"human co-experience"
Late last year, Roblox — which makes a Minecraft-like game-creation platform mostly used by kids — filed for an IPO. Here's how the company describes its product in the S.E.C. filing:
An average of 36.2 million people from around the world come to Roblox every day to connect with friends. Together they play, learn, communicate, explore, and expand their friendships, all in 3D digital worlds that are entirely user-generated, built by our community of nearly 7 million active developers. We call this emerging category “human co-experience,” which we consider to be the new form of social interaction we envisioned back in 2004.
I've never seen Roblox, yet somehow I feel that I know what "human co-experience" is like. One might even argue that this category "emerged" at the dawn of human existence, and is now generally grasped by the term "hanging out." But presumably the point Roblox wants to stress is that the hanging out occurs in co-constructed "digital worlds" from which the platform provider profits. Further, it suggests that all "human co-experience" should be captured for private gain.
In some ways, Roblox is a lot like a conventional social media platform, and it stokes the same sort of entrepreneurial aspirations to build out one's human capital, as Alexi Alario wrote about for Real Life in 2019: "Roblox seems to encourage creativity only when it has the potential to make money: through development, or through buying and selling in-game merchandise." As on TikTok, users can chase the dream of making something that becomes popular and lucrative, as if the platform were a level playing field for "creators"; at the same time, though, users have avatars that they must stylize to communicate their social position — an indication that the same sorts of real-life advantages can quickly be transferred to the Roblox world. In short, Roblox offers another example of the potential influencerization of everything through platforms, which subsume any sort of activity and direct it toward securing monetizable "engagement," the platforms' ultimate purpose.
But another way of describing platforms is as game engines: They establish the rules by which people encounter one another, the objectives it will make sense for them to pursue, and the means of representation for their various intentions. They render the space of interaction and inaugurate the laws that condition behavior there. Roblox makes this most explicit, because it is a platform that's focused on game development — it is literally a social network plopped into a game engine. But it's not hard to see how Twitter too is a game engine, establishing how its players can appear and interact, producing their behavior in specific forms, and indicating how they can "win." Spending a lot of time in these game engines may reshape our subjectivity to receive them anywhere.
One can see the imposition of game engines on the physical world in apps like Pokémon Go but also in the sorts of image processing that makes various augmented-reality applications possible — "rendering" the physical world captured in images as a 3-D map into which virtual objects can be inserted and dictating the rules by which we can interact with those objects, which also changes how we experience and use the physical space. Physical space is re-rendered to be subject to the rules of a particular game engine.
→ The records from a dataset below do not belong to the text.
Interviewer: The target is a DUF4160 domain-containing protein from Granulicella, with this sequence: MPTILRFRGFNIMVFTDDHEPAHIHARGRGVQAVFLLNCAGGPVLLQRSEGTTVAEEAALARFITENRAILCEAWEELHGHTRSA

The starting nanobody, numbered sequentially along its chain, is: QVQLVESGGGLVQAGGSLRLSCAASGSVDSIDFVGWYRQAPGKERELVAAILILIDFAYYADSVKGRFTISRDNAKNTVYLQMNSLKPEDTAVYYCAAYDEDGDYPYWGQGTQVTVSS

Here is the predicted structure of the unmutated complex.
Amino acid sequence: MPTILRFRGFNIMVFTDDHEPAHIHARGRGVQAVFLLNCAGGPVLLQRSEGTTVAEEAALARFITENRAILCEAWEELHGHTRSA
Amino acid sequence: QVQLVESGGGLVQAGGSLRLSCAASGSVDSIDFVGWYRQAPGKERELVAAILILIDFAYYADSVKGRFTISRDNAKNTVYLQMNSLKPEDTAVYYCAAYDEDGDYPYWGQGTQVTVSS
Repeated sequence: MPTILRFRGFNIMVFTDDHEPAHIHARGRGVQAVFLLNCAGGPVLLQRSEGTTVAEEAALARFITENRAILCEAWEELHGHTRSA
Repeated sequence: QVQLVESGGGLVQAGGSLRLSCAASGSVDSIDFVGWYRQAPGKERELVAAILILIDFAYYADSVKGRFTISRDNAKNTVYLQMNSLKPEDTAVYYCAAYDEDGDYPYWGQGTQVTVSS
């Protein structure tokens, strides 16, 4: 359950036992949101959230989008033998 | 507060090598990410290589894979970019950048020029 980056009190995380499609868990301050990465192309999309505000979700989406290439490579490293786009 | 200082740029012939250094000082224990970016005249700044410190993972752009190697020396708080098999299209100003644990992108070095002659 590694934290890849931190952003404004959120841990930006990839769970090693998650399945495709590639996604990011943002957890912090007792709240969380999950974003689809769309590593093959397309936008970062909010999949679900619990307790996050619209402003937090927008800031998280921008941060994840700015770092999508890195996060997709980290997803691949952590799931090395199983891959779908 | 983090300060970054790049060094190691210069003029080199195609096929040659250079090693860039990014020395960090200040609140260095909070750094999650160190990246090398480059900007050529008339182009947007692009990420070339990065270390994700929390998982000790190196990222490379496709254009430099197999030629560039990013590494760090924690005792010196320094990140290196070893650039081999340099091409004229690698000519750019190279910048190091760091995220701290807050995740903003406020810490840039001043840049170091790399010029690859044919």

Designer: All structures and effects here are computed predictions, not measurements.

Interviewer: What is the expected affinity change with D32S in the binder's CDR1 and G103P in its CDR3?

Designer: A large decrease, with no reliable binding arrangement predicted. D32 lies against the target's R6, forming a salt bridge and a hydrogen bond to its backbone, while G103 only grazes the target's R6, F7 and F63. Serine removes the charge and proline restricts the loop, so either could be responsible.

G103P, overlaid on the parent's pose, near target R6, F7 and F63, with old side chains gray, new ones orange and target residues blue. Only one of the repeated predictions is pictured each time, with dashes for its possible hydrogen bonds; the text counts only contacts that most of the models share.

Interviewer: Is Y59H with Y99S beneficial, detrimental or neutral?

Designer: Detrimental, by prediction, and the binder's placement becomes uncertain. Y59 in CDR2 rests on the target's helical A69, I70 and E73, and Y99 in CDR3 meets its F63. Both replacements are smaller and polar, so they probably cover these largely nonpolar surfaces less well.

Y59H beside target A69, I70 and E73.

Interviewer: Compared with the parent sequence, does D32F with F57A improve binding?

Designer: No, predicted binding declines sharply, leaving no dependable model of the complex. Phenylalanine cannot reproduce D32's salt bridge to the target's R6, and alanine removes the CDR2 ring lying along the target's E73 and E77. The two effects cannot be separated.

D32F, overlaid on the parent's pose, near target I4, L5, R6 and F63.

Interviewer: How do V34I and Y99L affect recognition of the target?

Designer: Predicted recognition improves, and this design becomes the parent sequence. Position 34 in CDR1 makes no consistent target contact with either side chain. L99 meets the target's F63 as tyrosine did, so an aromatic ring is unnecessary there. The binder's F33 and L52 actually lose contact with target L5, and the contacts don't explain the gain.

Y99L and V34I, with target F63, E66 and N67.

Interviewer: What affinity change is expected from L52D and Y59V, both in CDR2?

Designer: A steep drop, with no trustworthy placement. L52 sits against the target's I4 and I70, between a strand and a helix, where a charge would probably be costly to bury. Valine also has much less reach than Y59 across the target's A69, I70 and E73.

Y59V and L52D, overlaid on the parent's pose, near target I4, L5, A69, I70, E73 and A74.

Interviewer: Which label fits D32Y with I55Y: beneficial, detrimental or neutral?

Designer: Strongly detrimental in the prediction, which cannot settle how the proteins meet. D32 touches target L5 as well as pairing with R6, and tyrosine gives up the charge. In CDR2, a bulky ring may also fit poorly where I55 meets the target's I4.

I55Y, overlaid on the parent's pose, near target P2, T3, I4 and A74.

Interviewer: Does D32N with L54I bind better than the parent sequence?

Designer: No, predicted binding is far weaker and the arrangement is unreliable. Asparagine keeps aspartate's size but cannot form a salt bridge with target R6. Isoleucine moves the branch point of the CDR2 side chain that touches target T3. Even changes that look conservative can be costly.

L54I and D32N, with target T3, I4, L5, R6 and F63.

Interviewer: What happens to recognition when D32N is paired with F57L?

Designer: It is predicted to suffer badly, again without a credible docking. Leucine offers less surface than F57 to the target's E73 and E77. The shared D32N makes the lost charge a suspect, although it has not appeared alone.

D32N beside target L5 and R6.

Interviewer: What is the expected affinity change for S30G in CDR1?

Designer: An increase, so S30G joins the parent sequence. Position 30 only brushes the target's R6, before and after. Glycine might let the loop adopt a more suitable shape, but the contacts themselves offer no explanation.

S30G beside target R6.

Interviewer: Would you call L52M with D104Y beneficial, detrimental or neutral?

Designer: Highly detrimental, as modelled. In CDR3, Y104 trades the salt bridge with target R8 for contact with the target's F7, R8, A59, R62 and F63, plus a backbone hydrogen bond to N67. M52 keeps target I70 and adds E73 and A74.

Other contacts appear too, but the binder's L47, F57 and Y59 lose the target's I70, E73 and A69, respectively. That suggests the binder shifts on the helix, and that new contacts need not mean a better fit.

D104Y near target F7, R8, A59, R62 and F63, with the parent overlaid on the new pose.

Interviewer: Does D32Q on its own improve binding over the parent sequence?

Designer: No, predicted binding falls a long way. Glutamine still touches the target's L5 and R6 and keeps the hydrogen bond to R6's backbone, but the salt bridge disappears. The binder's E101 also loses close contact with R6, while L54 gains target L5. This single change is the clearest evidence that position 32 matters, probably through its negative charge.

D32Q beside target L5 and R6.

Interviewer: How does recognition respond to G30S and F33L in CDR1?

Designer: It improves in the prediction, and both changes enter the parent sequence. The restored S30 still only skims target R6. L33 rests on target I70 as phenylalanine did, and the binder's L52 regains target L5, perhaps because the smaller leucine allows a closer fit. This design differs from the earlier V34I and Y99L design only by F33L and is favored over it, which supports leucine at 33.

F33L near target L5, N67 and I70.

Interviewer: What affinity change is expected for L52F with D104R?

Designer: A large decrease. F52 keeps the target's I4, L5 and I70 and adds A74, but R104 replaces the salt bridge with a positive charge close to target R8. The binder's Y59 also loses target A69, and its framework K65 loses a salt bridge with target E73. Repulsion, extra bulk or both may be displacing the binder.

That is not to say that the world was once really real and is only now being "threatened" with digital augmentation. That would be as misleading as thinking that we had to wait for Roblox in order to have human co-experience. Reality is always already augmented by all the media and forms of representation all around us. And the terms by which we socialize are not given and fixed, but made and remade. In narrowing what is possible down to what they can render and contain, platforms make this more explicit. In the same way, how current digital game engines work and are being used may give a sense of what the near future portends for how we understand one another.